▶ _What needs to be done_
Do not include the pictures; repeat the rest of the data exactly.

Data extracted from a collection
┏━━

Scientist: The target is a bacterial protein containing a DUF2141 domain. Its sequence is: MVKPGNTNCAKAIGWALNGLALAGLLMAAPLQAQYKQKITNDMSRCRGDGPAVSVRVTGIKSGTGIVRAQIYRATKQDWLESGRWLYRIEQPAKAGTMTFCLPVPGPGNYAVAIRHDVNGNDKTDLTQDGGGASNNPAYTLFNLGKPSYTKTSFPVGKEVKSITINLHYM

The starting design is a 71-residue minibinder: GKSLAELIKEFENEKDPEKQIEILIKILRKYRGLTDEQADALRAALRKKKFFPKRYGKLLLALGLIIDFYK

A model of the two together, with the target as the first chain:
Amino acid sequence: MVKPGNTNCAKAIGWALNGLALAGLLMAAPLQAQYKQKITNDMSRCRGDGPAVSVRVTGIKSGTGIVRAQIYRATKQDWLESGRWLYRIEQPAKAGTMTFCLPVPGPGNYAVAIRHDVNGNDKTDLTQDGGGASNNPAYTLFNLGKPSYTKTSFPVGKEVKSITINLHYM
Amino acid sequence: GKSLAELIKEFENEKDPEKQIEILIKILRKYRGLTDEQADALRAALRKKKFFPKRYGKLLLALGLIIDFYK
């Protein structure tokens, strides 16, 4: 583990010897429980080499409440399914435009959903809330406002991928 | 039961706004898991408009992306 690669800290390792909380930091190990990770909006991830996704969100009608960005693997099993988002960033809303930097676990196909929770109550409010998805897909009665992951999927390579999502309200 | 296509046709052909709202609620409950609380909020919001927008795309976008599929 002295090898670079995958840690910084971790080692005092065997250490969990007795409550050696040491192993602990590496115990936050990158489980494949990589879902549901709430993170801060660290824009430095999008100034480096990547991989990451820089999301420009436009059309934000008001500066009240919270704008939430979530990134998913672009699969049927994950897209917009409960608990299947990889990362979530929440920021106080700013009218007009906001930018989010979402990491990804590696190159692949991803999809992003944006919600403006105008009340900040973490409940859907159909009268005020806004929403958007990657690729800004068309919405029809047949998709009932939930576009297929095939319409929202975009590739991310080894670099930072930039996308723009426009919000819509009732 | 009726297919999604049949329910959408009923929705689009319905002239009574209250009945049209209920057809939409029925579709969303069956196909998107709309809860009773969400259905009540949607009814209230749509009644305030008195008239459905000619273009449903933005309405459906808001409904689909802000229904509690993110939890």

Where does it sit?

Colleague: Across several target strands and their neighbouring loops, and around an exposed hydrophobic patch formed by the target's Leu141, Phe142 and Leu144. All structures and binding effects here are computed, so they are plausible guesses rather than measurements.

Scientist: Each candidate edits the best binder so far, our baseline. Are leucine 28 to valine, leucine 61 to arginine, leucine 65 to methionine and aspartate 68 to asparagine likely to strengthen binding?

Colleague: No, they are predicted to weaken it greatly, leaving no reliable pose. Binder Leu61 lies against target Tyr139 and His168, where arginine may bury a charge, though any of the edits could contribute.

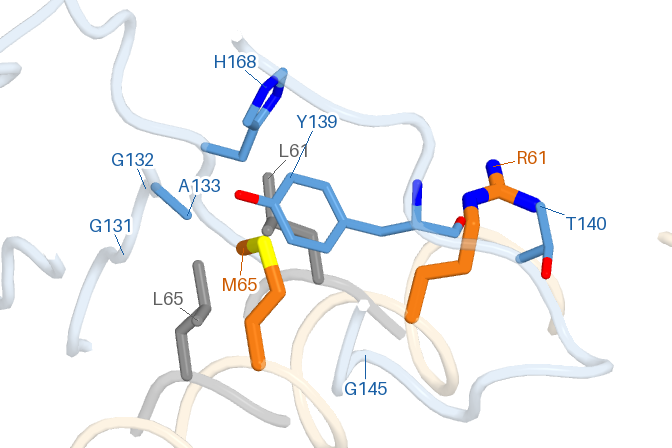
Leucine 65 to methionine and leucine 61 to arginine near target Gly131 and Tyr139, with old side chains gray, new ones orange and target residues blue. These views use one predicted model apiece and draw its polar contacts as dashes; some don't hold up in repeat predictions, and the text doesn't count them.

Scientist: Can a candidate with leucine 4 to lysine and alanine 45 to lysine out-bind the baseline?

┗━━

▶ _Written solution_
Scientist: The target is a bacterial protein containing a DUF2141 domain. Its sequence is: MVKPGNTNCAKAIGWALNGLALAGLLMAAPLQAQYKQKITNDMSRCRGDGPAVSVRVTGIKSGTGIVRAQIYRATKQDWLESGRWLYRIEQPAKAGTMTFCLPVPGPGNYAVAIRHDVNGNDKTDLTQDGGGASNNPAYTLFNLGKPSYTKTSFPVGKEVKSITINLHYM

The starting design is a 71-residue minibinder: GKSLAELIKEFENEKDPEKQIEILIKILRKYRGLTDEQADALRAALRKKKFFPKRYGKLLLALGLIIDFYK

A model of the two together, with the target as the first chain:
Amino acid sequence: MVKPGNTNCAKAIGWALNGLALAGLLMAAPLQAQYKQKITNDMSRCRGDGPAVSVRVTGIKSGTGIVRAQIYRATKQDWLESGRWLYRIEQPAKAGTMTFCLPVPGPGNYAVAIRHDVNGNDKTDLTQDGGGASNNPAYTLFNLGKPSYTKTSFPVGKEVKSITINLHYM
Amino acid sequence: GKSLAELIKEFENEKDPEKQIEILIKILRKYRGLTDEQADALRAALRKKKFFPKRYGKLLLALGLIIDFYK
């Protein structure tokens, strides 16, 4: 583990010897429980080499409440399914435009959903809330406002991928 | 039961706004898991408009992306 690669800290390792909380930091190990990770909006991830996704969100009608960005693997099993988002960033809303930097676990196909929770109550409010998805897909009665992951999927390579999502309200 | 296509046709052909709202609620409950609380909020919001927008795309976008599929 002295090898670079995958840690910084971790080692005092065997250490969990007795409550050696040491192993602990590496115990936050990158489980494949990589879902549901709430993170801060660290824009430095999008100034480096990547991989990451820089999301420009436009059309934000008001500066009240919270704008939430979530990134998913672009699969049927994950897209917009409960608990299947990889990362979530929440920021106080700013009218007009906001930018989010979402990491990804590696190159692949991803999809992003944006919600403006105008009340900040973490409940859907159909009268005020806004929403958007990657690729800004068309919405029809047949998709009932939930576009297929095939319409929202975009590739991310080894670099930072930039996308723009426009919000819509009732 | 009726297919999604049949329910959408009923929705689009319905002239009574209250009945049209209920057809939409029925579709969303069956196909998107709309809860009773969400259905009540949607009814209230749509009644305030008195008239459905000619273009449903933005309405459906808001409904689909802000229904509690993110939890």

Where does it sit?

Colleague: Across several target strands and their neighbouring loops, and around an exposed hydrophobic patch formed by the target's Leu141, Phe142 and Leu144. All structures and binding effects here are computed, so they are plausible guesses rather than measurements.

Scientist: Each candidate edits the best binder so far, our baseline. Are leucine 28 to valine, leucine 61 to arginine, leucine 65 to methionine and aspartate 68 to asparagine likely to strengthen binding?

Colleague: No, they are predicted to weaken it greatly, leaving no reliable pose. Binder Leu61 lies against target Tyr139 and His168, where arginine may bury a charge, though any of the edits could contribute.

Leucine 65 to methionine and leucine 61 to arginine near target Gly131 and Tyr139, with old side chains gray, new ones orange and target residues blue. These views use one predicted model apiece and draw its polar contacts as dashes; some don't hold up in repeat predictions, and the text doesn't count them.

Scientist: Can a candidate with leucine 4 to lysine and alanine 45 to lysine out-bind the baseline?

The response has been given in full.